The hard truth is that no one can be spending one entire day of the week on individual fundraising and average less than one “ask” every three months.   Based on my firm’s work in the sector, my best guess is that the average ED spends well under 5% of her time on individual fundraising. 

No time, no money

This failure to invest time has a direct effect on giving. A study by The Center of Philanthropy at Indiana University revealed that 60% of high net worth donors who stop giving to an organization did so not because of changing financial fortunes, but because they felt a loss of connection with the organization.  Another comprehensive study (sponsored by some of largest foundations in the country) called individual donors “Philanthropy’s Forgotten Resource” and called for much greater investment in donor engagement.

In addition to the data and my professional experience, I encounter this shortcoming personally. My wife and I give regularly to a number of local organizations. We have to date never received from an ED an invitation to have a site tour, or have a chat over coffee, or even a phone call. We have agreed for years that if we ever got such an invitation, we would almost automatically increase our giving, simply because of the demonstrated effort (to all other EDs, please, please do not Google my phone number). 

It is certainly true that the recession is making us individual donors more careful about our giving. But that doesn’t mean we have stopped giving. It does mean we are going to pay more attention to organizations that pay attention to us, and we’re going to ignore those that seem to be ignoring us. 

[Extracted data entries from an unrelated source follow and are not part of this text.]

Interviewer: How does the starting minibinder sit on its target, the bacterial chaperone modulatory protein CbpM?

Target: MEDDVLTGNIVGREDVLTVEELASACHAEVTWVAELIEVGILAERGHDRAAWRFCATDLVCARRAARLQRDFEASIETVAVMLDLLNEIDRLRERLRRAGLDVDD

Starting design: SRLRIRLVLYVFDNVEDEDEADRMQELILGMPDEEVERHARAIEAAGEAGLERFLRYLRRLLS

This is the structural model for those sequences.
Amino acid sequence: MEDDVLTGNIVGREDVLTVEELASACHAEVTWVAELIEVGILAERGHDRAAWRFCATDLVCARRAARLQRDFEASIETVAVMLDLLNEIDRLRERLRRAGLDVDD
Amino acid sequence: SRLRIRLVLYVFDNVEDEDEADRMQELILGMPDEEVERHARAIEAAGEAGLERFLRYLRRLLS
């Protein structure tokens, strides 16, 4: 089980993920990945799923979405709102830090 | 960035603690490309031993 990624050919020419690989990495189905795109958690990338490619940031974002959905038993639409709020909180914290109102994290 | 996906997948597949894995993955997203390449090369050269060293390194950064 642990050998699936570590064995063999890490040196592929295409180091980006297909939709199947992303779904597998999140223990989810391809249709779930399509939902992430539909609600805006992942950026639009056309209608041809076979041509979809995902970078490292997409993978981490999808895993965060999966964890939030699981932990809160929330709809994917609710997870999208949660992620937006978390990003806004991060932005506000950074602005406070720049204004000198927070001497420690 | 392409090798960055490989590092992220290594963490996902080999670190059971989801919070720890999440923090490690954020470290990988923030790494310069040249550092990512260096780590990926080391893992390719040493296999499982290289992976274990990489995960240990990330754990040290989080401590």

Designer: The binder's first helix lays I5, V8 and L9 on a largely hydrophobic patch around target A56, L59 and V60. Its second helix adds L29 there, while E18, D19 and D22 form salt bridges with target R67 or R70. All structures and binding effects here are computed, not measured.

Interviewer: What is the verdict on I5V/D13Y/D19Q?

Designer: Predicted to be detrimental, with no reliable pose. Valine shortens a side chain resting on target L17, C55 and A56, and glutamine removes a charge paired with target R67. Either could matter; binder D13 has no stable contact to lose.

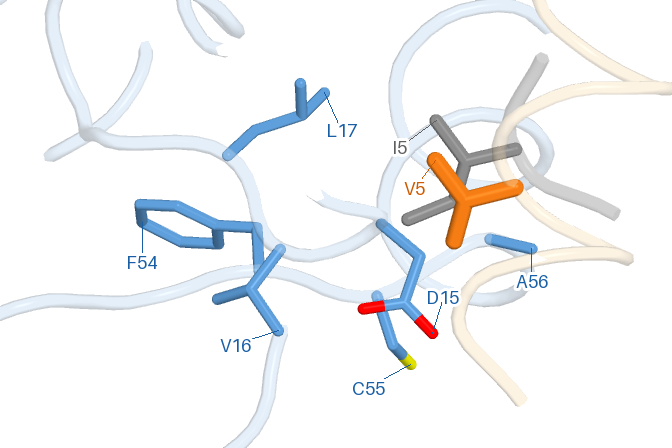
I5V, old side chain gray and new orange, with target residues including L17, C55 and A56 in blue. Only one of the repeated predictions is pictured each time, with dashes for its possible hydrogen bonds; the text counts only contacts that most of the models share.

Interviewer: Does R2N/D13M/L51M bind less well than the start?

Put differently, individual donations have suffered more than other kinds of giving because this type of giving is the most sensitive to time – time that nonprofits spend in cultivation. And that sensitivity is greatest during a recession. In good economic times or bad, the average corporation, foundation, and local government still has someone paid to read grant applications, and it takes the same amount of time for the ED to write that application. But an individual who is worried about losing his job is going to be a lot more distracted and unlikely to just click a Donate Now Button embedded in yet another e-mail blast. The ED has to reach out in a more personal manner to evoke a response.

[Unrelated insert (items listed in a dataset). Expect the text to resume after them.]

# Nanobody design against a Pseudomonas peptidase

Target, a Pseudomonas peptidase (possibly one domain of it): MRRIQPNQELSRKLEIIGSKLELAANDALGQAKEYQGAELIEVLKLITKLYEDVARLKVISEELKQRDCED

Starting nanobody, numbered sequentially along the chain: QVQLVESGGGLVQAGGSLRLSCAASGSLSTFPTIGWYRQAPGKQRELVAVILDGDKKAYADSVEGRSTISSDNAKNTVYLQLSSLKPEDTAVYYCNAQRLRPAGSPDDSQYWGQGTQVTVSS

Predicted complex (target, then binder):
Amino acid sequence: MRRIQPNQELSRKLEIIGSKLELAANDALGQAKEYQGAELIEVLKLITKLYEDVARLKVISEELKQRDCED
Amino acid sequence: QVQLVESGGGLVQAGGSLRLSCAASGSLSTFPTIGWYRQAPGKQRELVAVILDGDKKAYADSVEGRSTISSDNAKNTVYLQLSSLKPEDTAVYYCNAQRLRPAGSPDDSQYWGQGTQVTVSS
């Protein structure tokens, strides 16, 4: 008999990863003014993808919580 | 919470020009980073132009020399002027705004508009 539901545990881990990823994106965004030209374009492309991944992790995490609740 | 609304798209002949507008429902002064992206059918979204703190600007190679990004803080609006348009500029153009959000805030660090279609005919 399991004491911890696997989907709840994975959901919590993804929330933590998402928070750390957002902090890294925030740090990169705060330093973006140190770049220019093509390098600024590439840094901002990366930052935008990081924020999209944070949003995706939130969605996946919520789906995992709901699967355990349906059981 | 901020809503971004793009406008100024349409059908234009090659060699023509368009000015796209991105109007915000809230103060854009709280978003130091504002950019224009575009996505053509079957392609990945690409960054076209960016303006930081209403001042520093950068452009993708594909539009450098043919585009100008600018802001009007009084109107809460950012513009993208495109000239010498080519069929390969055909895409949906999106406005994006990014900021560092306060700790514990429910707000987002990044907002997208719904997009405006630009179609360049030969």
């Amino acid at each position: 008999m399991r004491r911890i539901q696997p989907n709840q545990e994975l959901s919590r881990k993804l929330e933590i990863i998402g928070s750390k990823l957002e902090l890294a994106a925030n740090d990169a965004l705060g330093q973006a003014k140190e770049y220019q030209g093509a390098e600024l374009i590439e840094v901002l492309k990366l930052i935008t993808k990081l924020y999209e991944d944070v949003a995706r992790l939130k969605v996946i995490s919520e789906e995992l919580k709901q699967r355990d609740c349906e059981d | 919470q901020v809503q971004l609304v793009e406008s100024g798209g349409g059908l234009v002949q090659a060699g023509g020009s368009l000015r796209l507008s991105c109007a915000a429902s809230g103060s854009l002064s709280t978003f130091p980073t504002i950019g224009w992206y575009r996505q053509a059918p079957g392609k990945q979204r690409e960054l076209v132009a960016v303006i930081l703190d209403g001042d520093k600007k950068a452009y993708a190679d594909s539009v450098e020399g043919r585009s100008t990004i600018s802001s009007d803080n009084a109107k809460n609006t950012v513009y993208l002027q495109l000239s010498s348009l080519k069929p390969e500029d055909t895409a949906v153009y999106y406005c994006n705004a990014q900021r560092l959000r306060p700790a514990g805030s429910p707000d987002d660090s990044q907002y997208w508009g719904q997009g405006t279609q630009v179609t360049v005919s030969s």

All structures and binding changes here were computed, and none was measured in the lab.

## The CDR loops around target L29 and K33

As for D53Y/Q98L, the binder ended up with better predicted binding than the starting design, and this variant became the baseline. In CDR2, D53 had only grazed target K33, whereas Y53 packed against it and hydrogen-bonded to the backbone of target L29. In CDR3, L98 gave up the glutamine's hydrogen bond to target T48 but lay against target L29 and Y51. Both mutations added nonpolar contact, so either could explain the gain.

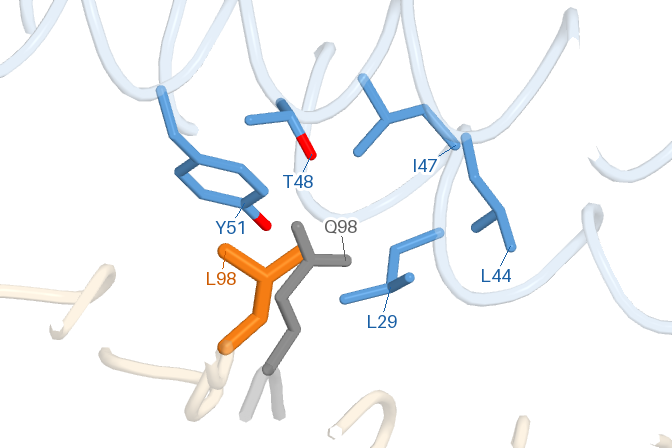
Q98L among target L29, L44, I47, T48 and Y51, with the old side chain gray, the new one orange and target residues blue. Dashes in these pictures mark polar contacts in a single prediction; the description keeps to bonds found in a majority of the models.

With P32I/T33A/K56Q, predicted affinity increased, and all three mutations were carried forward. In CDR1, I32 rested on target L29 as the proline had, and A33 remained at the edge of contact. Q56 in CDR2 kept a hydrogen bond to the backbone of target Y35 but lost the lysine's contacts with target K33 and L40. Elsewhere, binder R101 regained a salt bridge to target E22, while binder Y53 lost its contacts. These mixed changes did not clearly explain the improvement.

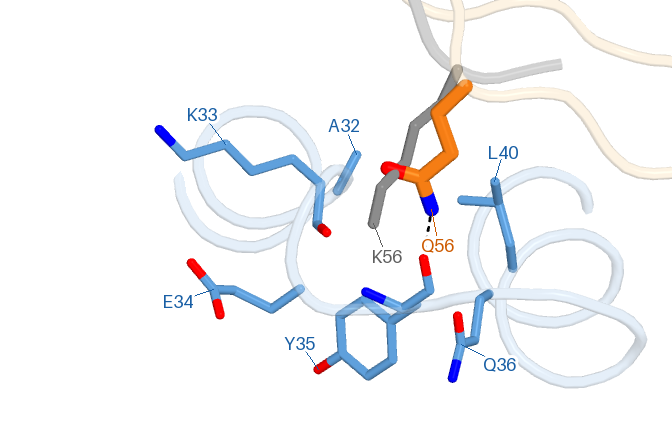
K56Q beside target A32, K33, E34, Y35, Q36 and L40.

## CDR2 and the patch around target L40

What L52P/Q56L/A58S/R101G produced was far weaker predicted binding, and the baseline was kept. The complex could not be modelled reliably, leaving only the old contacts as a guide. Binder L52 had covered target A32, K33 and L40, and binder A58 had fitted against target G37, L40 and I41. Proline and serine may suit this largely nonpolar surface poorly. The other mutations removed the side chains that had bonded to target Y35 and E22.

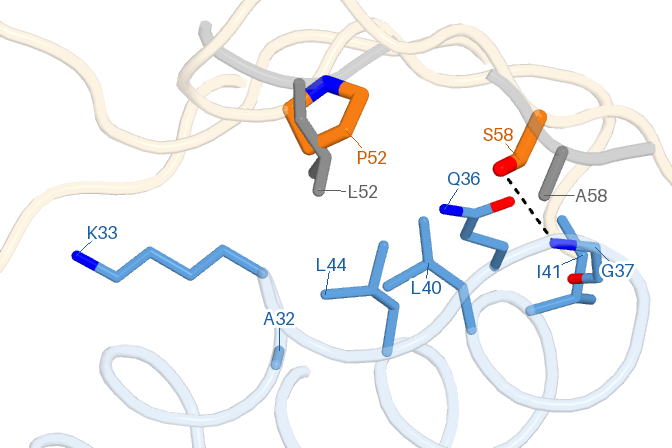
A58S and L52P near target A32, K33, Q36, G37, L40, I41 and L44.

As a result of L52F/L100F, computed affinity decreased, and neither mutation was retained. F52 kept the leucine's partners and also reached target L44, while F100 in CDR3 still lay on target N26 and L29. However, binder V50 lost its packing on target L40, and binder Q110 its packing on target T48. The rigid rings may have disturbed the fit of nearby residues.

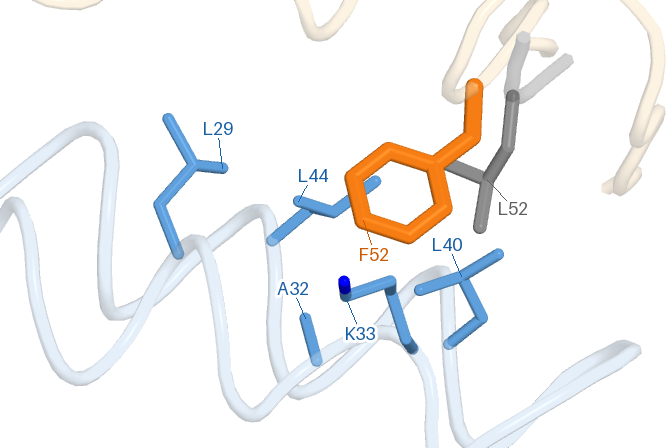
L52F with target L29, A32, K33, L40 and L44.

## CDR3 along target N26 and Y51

Why don’t EDs spend the time required in paying attention to us individual donors? Is it that other parts of the job are too demanding? Is it that it’s quicker to write one corporate, foundation, or government grant application then getting out there to network with prospects? Is there a lack of training and infrastructure for individual fundraising? Yes, yes, and yes (especially the last one).

But there is also a more straightforward reason. 

In the 2006 version of Daring to Lead, the survey reported that about half of all EDs simply dislike fundraising.  Note this is about the same percentage as those who are self-reporting poor time allocation on this core activity.

To raise money, you need to really like to meet new people, understand their motivations, communicate your passion, make the ask, want to chat about their dog, and the various other activities that go into fundraising. And as anyone of us who is reasonably self-aware should know, we all somehow find time to do the things we really like to do.

Conversely, as any parent who has tried to get a child to eat vegetables or do homework will tell you, the power of a human being to avoid doing what he doesn’t like to do is one of the great forces in the universe. Certainly more powerful than a recession.

A simple idea

For all the fancy talk in our sector of sexy new ideas like “new social capital markets” and “venture philanthropy” to improve the bottom line of the nonprofit sector, I propose that we should start with something more basic. 2/3 of all ED positions are opening up in the next five years. For the current EDs, board members, major donors, and anyone else who will influence the selection of the next generation of leaders, let’s start with the real “make it or break it” trait. Let’s install a generation of executive directors who truly like to fundraise, and are willing to spend time on it.

If that seems too simplistic, well, then call me stupid.